Submitted by nicoletta on Wed, 10/20/2010 - 22:50
  • The Travel Habit
  • 12. WPA Guides
processed food and some closing words...
A few things that particularly intrigued me were in the New York WPA guide.  I was surprised to find that by and large, it is the same history I would give today to a tourist on one of my food tours.  On my tours we look at both the history behind the neighborhood and the history of the food itself.  In he case of the Great Depression era food I was intrigued by the origin of processed food.  Surprisingly it was in the 1700’s when Napoleons troops were starving in Russia, that he offered a reward to anyone who could make food that would keep.  Nicholas Appert after fourteen years of experimenting developed a method of placing food in corked bottles which were then boiled.  This worked until the bottles started to break in transit.  In 1810 Peter Durand developed the idea of steal covered with tin, the tin can.  Frozen food originates with Clarence Birdseye.  He noticed on an expedition to the arctic that meat left in the arctic air was still fresh tasting months later.  Upon experimentation he concluded that mere freezing wouldn’t work.
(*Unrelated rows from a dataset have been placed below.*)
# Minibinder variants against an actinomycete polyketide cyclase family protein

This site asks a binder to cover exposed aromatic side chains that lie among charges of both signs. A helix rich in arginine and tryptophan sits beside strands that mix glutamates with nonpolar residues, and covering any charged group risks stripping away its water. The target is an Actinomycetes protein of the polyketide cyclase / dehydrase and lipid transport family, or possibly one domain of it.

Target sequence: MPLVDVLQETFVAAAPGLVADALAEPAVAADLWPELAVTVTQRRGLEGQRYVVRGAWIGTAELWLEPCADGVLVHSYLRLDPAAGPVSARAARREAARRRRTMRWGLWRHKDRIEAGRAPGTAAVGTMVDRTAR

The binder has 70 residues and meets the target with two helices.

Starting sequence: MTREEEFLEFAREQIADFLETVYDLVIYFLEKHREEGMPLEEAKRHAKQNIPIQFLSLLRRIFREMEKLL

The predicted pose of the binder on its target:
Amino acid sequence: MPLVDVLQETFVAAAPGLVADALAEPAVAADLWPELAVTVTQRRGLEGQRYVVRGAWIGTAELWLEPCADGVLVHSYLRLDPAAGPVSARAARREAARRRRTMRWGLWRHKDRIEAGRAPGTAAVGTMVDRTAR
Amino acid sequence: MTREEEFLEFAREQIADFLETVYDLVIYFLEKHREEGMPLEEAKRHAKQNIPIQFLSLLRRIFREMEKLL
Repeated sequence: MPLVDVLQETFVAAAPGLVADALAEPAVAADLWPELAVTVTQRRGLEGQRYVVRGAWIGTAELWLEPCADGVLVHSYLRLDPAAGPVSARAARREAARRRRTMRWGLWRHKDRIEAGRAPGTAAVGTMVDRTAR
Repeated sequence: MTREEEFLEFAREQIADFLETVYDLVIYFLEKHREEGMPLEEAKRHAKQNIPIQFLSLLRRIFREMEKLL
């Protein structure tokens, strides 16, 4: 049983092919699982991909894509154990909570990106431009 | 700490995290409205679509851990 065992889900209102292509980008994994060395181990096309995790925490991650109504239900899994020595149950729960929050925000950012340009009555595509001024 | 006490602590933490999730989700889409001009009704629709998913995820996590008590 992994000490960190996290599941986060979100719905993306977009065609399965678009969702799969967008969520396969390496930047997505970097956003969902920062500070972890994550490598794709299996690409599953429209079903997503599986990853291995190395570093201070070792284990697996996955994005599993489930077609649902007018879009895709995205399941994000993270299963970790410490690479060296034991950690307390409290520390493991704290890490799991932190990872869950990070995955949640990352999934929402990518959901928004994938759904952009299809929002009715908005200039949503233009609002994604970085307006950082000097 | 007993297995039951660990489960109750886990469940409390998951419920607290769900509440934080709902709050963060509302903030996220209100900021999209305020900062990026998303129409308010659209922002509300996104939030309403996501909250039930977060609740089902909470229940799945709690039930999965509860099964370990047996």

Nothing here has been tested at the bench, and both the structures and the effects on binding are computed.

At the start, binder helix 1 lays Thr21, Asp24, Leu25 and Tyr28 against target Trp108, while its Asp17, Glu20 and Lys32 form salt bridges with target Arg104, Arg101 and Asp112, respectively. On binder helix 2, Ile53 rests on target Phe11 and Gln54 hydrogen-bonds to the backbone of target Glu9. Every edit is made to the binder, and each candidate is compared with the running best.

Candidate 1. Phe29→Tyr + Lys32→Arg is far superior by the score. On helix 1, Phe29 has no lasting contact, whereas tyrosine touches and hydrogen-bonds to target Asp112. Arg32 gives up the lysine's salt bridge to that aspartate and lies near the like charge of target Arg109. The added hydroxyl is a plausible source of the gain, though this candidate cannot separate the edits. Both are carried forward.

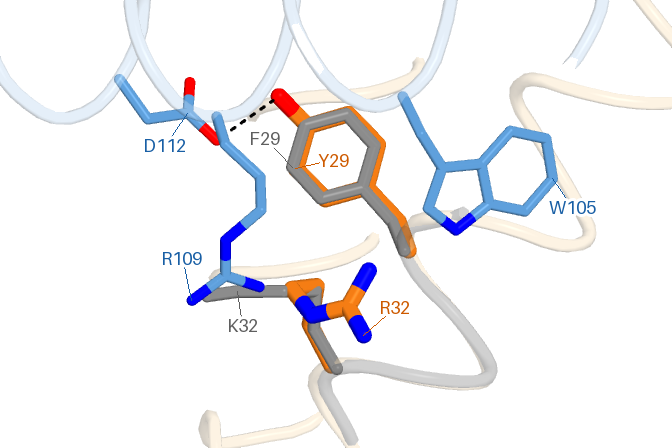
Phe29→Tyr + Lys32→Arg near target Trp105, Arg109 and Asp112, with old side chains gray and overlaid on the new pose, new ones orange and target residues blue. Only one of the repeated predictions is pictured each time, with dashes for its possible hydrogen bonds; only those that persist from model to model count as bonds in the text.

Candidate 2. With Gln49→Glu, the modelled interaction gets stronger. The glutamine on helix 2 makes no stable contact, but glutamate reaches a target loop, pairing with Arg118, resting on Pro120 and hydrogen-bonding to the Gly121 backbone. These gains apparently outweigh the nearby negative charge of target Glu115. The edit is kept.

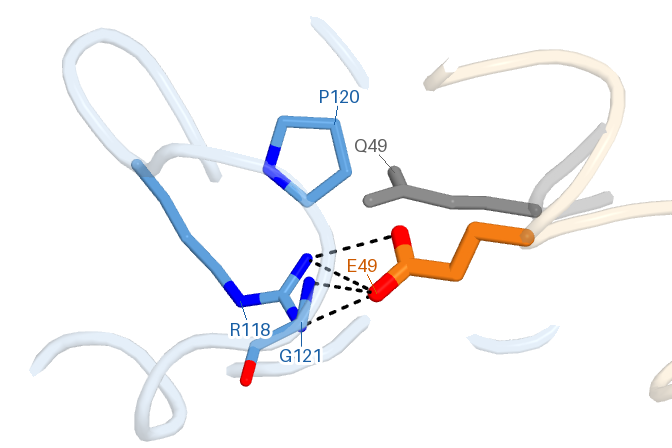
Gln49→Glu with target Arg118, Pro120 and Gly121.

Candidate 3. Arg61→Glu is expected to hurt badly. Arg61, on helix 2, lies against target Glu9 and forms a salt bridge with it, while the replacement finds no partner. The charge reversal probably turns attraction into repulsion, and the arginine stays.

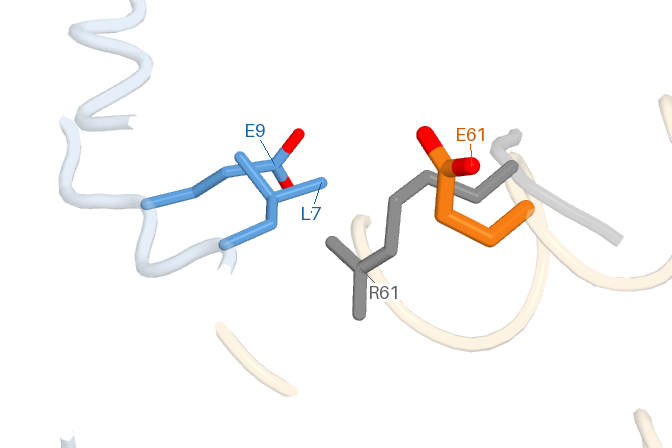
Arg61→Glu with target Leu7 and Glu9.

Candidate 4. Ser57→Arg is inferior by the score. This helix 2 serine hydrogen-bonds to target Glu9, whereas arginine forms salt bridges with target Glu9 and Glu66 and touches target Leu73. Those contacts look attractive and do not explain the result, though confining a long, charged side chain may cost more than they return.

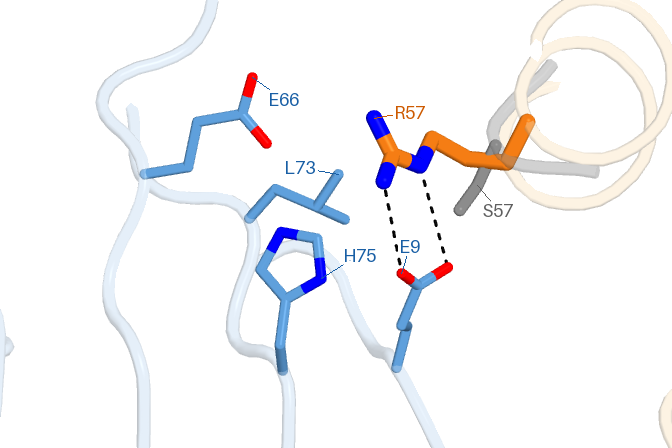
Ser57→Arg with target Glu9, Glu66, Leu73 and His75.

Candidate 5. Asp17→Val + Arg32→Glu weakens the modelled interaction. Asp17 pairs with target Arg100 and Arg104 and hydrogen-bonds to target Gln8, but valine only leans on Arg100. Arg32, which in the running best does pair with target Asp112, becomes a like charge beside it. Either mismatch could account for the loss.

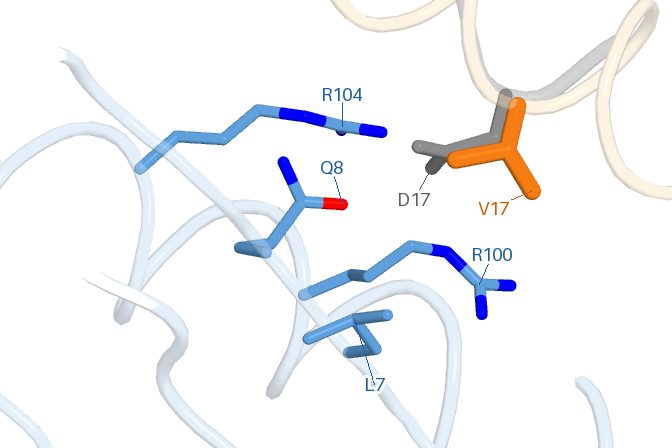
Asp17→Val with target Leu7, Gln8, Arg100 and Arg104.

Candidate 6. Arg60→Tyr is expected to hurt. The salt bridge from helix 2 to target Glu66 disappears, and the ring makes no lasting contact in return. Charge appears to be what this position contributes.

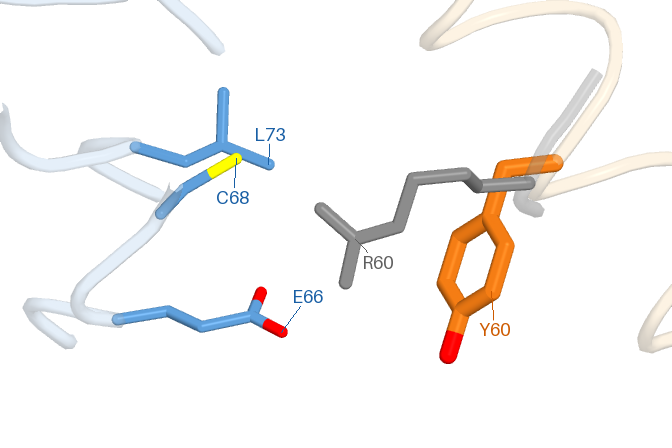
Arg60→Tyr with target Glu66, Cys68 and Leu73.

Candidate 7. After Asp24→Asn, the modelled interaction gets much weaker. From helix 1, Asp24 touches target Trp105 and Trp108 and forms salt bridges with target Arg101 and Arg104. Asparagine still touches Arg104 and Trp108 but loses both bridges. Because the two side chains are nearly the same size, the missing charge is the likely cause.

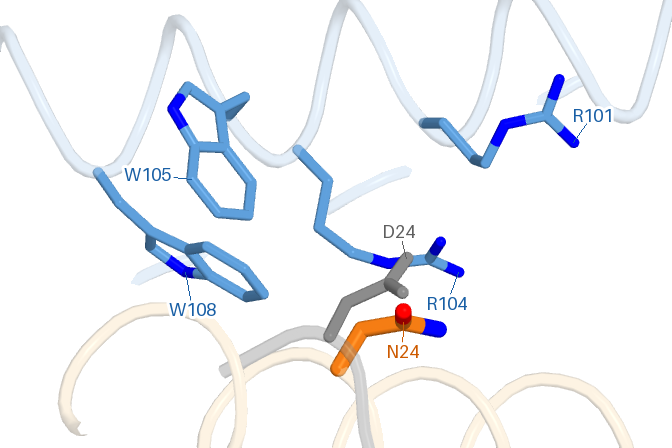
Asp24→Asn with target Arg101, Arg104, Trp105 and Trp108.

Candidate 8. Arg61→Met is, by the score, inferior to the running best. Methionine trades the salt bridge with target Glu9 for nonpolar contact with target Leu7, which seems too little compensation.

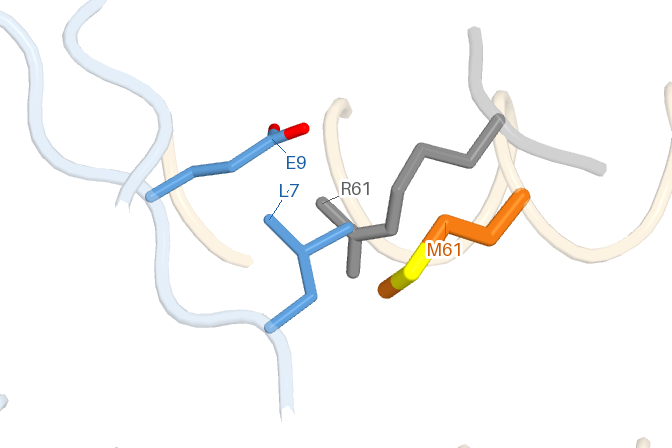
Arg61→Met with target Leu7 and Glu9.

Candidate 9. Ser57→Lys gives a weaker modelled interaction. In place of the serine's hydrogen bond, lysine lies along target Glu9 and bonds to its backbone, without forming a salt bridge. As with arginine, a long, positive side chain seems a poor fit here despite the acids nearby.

The trick was to have a sudden sharp drop in temperature, so he invented the “Quick Freeze Machine”.  And that’s the history of our modern day processed food.

In some ways I’m glad I wrote this blog late because I had time to reflect on our Tuesday class discussion.  I was struck by the course’s title and how it’s meaning differs from how I originally perceived it at the start of the semester.  In a strange but “cool” way I now think this course is about the journey of travel in America.   We have watched the beginning of traveling in America, how it started from a necessity to find work, as in the Grapes of Wrath.  Then we saw it morph into a half necessity: a perceived necessity to show reality and the lack of necessity to travel for work.  This is showcased in the writers and photographers.  Lastly we see the middle class begin to travel.  Overtime all of America has started to travel.  As a result, travel must therefore be a part of what makes America, America.  This marriage of travel and the American identity is finally merged in the WPA guides.  As we said in class these guides were half guidebook and half ethnographies.  And so, we can see the journey of travel in America laid out in our course step by step.